Task to carry out.
Copy the first line of the material below and every later line through the line containing "The helical face", without any other output.

Input for this task.
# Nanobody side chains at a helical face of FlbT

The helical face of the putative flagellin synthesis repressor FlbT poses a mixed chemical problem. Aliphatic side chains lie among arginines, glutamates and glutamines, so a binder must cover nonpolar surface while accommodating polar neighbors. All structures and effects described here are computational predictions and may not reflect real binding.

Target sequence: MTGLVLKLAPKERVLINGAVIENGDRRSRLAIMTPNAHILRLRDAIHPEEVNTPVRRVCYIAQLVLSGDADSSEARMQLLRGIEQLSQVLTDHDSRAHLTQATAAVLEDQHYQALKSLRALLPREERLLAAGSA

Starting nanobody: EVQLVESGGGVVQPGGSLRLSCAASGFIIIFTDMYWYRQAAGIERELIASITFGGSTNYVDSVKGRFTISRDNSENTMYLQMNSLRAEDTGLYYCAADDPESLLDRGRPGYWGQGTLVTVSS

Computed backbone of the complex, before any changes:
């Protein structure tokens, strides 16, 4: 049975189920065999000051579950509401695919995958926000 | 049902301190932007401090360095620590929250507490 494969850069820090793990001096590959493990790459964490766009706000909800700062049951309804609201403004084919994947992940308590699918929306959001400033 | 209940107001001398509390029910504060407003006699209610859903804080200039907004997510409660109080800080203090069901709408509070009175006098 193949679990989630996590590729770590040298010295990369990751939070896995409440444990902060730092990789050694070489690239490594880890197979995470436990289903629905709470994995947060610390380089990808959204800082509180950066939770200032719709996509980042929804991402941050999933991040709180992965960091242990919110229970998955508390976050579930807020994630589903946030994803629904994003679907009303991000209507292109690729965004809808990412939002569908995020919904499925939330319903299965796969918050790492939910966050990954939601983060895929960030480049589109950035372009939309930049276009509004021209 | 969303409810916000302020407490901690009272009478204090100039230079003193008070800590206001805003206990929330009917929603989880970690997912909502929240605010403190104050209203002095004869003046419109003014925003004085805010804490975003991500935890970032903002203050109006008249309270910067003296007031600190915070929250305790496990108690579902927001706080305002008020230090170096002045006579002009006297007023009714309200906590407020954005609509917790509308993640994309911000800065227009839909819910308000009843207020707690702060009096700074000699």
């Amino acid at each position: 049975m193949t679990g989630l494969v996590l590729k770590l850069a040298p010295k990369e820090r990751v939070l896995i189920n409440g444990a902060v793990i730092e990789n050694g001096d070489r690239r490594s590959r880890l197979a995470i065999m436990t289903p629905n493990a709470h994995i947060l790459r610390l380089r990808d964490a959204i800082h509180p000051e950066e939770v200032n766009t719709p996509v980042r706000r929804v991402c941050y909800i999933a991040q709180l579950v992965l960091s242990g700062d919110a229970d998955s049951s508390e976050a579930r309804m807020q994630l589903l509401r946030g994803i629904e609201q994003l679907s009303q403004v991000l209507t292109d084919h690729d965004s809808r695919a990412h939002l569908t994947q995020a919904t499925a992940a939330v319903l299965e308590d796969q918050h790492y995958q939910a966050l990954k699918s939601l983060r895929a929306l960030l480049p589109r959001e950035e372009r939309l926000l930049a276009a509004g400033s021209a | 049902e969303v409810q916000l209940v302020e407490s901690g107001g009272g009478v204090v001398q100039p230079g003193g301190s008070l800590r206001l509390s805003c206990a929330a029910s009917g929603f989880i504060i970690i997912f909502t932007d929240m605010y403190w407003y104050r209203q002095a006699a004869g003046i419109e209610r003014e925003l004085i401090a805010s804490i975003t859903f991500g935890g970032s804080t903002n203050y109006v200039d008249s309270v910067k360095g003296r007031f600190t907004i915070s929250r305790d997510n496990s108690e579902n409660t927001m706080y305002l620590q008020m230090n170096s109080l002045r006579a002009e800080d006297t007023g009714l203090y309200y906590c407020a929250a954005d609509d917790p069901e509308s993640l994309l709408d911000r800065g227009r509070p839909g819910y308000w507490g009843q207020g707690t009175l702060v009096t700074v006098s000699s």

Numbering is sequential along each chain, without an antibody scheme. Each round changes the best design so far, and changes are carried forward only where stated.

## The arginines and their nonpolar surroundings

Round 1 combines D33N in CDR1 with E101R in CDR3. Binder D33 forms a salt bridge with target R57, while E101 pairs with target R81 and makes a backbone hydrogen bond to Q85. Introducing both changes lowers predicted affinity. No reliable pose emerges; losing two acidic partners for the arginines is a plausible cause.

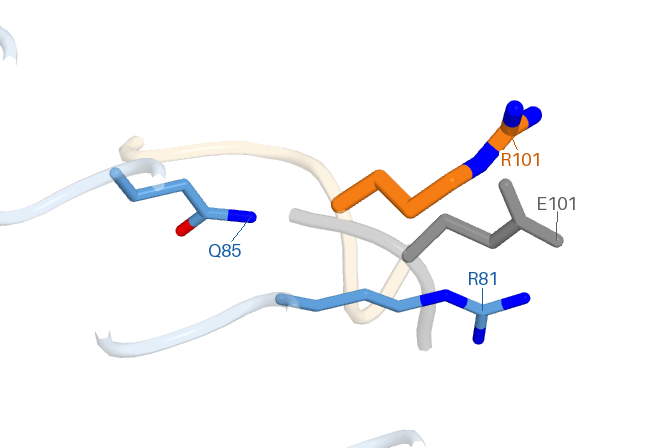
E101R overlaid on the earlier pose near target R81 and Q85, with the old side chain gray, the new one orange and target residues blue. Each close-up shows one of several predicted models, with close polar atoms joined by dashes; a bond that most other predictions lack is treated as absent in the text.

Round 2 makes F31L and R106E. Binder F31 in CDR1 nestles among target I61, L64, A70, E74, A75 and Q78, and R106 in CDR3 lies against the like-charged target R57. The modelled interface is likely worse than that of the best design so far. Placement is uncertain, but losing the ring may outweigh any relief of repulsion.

Exercise result.
# Nanobody side chains at a helical face of FlbT

The helical face of the putative flagellin synthesis repressor FlbT poses a mixed chemical problem. Aliphatic side chains lie among arginines, glutamates and glutamines, so a binder must cover nonpolar surface while accommodating polar neighbors. All structures and effects described here are computational predictions and may not reflect real binding.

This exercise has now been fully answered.